ABOUT THIS EXERCISE:
Among the entries below, find each line with "just" and show it.

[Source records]
────────────────────────────────────────

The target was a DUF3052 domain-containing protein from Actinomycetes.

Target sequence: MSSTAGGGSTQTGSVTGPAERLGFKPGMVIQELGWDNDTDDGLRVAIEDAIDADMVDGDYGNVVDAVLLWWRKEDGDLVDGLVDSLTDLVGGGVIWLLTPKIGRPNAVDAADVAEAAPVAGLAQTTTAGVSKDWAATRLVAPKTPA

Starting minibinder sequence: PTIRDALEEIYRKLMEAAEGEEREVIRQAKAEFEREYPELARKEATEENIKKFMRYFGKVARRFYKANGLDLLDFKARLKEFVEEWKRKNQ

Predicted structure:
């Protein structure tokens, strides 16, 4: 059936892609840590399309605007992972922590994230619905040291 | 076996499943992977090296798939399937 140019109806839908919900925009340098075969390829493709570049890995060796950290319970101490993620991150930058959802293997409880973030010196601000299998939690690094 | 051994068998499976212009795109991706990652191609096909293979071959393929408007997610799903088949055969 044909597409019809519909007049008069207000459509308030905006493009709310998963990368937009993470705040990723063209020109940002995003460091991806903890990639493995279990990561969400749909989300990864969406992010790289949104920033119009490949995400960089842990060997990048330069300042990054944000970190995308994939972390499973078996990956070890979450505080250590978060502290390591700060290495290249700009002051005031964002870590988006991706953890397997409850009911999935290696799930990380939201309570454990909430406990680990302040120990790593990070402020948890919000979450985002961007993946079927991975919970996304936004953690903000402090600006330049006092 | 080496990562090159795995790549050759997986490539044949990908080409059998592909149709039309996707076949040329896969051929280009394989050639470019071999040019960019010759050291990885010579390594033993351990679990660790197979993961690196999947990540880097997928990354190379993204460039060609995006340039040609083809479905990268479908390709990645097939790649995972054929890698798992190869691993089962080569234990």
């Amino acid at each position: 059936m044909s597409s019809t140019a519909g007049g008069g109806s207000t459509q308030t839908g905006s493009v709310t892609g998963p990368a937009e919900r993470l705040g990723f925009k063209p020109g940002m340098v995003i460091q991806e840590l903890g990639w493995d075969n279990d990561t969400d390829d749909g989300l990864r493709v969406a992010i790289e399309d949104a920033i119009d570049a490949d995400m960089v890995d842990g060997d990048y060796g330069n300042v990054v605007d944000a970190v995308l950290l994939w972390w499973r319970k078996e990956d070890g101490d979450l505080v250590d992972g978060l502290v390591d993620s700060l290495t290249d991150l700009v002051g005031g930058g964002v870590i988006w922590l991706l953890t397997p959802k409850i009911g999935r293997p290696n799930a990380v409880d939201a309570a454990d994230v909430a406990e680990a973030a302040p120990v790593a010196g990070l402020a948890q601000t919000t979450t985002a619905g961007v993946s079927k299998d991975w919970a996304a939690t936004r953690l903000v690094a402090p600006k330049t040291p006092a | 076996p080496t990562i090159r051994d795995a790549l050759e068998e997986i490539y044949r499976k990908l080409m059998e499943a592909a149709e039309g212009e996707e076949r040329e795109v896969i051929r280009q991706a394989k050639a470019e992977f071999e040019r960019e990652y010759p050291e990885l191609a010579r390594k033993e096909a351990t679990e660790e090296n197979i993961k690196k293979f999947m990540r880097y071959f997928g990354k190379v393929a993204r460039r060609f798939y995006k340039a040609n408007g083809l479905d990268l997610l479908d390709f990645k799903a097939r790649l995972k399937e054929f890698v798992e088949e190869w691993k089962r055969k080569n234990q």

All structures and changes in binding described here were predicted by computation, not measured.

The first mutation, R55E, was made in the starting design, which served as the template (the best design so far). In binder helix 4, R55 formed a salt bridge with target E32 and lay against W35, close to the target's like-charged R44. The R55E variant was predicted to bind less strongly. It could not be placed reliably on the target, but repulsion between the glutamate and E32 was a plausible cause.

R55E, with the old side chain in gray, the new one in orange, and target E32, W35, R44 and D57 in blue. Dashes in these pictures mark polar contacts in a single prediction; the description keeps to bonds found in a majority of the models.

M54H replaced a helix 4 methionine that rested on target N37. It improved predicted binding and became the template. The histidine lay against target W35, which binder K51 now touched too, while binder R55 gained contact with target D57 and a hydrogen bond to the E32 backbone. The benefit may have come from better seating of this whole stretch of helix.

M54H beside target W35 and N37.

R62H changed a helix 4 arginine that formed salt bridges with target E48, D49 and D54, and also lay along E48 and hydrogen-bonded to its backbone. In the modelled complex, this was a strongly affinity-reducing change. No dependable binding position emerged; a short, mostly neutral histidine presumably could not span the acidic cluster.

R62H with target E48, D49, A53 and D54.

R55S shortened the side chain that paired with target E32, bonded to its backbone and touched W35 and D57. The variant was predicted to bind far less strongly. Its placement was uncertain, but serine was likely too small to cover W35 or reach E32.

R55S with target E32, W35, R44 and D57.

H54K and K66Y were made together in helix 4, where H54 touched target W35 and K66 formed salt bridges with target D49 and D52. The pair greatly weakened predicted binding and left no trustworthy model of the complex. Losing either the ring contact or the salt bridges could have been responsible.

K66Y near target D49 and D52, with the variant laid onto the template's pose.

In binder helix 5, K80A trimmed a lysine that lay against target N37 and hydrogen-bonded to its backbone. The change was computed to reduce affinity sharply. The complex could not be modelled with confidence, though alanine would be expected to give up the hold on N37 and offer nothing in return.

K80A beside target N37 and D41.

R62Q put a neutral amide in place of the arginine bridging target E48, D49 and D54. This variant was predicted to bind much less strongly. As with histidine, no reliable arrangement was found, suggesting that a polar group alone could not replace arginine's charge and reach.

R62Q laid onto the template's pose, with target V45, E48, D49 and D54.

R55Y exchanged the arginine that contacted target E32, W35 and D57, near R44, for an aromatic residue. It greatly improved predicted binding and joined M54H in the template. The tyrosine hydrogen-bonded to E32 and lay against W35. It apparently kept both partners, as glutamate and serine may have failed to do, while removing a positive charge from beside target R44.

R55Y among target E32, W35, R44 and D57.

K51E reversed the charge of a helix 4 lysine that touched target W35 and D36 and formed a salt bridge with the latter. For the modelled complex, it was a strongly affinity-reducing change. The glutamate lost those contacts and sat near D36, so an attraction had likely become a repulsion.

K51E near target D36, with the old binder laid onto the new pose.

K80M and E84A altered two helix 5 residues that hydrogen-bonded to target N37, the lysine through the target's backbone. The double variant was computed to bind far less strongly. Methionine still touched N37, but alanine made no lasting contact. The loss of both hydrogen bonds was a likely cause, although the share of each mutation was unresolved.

────────────────────────────────────────

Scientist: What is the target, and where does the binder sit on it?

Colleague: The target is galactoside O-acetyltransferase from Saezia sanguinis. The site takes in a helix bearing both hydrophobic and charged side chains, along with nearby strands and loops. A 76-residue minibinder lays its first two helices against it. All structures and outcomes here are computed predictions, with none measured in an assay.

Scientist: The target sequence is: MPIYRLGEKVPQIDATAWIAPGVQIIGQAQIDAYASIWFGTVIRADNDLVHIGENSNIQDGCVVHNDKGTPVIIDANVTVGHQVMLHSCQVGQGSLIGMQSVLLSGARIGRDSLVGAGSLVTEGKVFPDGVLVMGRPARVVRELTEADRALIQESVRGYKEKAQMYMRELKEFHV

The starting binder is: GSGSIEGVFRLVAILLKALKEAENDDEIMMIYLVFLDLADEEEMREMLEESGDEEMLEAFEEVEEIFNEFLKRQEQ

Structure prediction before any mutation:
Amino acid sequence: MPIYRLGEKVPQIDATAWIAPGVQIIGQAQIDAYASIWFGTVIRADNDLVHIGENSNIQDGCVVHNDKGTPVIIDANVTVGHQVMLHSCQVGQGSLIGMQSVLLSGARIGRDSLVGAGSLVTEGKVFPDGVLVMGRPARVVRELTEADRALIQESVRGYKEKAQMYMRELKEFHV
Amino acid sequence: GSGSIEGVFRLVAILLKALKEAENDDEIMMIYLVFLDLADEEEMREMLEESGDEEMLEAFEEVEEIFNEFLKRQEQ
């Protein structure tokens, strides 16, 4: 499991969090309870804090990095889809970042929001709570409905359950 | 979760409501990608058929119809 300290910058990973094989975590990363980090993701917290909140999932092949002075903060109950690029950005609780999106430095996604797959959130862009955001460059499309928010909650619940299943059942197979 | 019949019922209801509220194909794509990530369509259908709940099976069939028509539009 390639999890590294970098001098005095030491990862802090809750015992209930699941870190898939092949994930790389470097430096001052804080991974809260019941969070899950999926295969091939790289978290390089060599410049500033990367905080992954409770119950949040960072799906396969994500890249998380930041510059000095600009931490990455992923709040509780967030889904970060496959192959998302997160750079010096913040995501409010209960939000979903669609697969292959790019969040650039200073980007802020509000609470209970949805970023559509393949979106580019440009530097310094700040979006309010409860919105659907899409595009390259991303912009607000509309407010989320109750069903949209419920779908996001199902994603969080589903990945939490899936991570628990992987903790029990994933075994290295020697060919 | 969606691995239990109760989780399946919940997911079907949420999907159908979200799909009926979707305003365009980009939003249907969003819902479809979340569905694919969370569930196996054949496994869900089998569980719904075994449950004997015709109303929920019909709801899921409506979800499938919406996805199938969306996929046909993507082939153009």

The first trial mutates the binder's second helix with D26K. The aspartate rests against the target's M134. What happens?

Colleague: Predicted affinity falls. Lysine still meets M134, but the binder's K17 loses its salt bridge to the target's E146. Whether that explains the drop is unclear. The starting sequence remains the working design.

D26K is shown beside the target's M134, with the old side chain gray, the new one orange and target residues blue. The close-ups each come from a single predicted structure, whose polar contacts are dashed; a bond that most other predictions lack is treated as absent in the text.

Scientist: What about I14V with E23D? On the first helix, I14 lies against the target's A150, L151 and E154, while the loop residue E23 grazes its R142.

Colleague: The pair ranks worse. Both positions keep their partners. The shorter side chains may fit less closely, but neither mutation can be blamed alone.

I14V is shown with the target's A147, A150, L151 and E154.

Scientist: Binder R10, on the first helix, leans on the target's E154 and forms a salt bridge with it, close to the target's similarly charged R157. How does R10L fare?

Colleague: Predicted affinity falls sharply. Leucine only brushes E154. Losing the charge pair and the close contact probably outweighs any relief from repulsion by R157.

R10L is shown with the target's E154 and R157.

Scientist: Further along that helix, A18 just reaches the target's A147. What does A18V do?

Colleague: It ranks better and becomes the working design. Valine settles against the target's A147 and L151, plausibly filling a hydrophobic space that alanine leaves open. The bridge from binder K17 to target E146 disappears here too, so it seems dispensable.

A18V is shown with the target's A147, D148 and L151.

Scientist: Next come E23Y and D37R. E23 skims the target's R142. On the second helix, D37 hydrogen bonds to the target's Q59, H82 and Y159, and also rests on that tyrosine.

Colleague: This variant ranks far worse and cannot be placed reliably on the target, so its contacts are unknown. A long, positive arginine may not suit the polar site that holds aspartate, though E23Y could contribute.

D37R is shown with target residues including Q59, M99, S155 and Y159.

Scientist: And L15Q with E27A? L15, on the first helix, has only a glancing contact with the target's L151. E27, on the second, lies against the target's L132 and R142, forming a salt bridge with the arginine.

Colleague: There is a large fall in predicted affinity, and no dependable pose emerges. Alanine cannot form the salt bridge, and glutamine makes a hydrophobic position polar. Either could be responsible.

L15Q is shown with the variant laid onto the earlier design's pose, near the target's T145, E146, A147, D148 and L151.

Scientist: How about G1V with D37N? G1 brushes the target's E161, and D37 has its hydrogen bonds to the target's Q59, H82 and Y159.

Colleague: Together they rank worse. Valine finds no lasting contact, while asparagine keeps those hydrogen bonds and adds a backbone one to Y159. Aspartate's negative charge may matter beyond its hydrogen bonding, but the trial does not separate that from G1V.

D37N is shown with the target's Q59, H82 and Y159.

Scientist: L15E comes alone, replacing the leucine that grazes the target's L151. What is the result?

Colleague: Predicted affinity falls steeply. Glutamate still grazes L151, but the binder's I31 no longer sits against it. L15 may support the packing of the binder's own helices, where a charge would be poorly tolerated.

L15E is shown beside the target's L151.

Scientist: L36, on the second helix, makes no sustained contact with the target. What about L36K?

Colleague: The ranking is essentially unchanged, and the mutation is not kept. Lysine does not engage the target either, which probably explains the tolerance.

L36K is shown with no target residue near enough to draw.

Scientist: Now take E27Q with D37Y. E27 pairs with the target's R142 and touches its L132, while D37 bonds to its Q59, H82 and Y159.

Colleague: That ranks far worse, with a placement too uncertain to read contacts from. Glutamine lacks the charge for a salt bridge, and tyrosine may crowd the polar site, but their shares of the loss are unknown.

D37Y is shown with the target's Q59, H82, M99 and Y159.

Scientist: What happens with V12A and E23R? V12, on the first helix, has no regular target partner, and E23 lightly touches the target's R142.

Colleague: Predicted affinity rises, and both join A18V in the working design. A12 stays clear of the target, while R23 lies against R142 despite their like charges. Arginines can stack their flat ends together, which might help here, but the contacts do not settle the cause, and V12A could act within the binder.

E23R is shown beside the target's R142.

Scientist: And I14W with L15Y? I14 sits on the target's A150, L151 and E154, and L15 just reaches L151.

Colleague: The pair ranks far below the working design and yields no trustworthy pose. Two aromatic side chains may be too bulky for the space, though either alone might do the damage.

────────────────────────────────────────

ANSWER TO THE EXERCISE:
Scientist: Further along that helix, A18 just reaches the target's A147. What does A18V do?
Scientist: And I14W with L15Y? I14 sits on the target's A150, L151 and E154, and L15 just reaches L151.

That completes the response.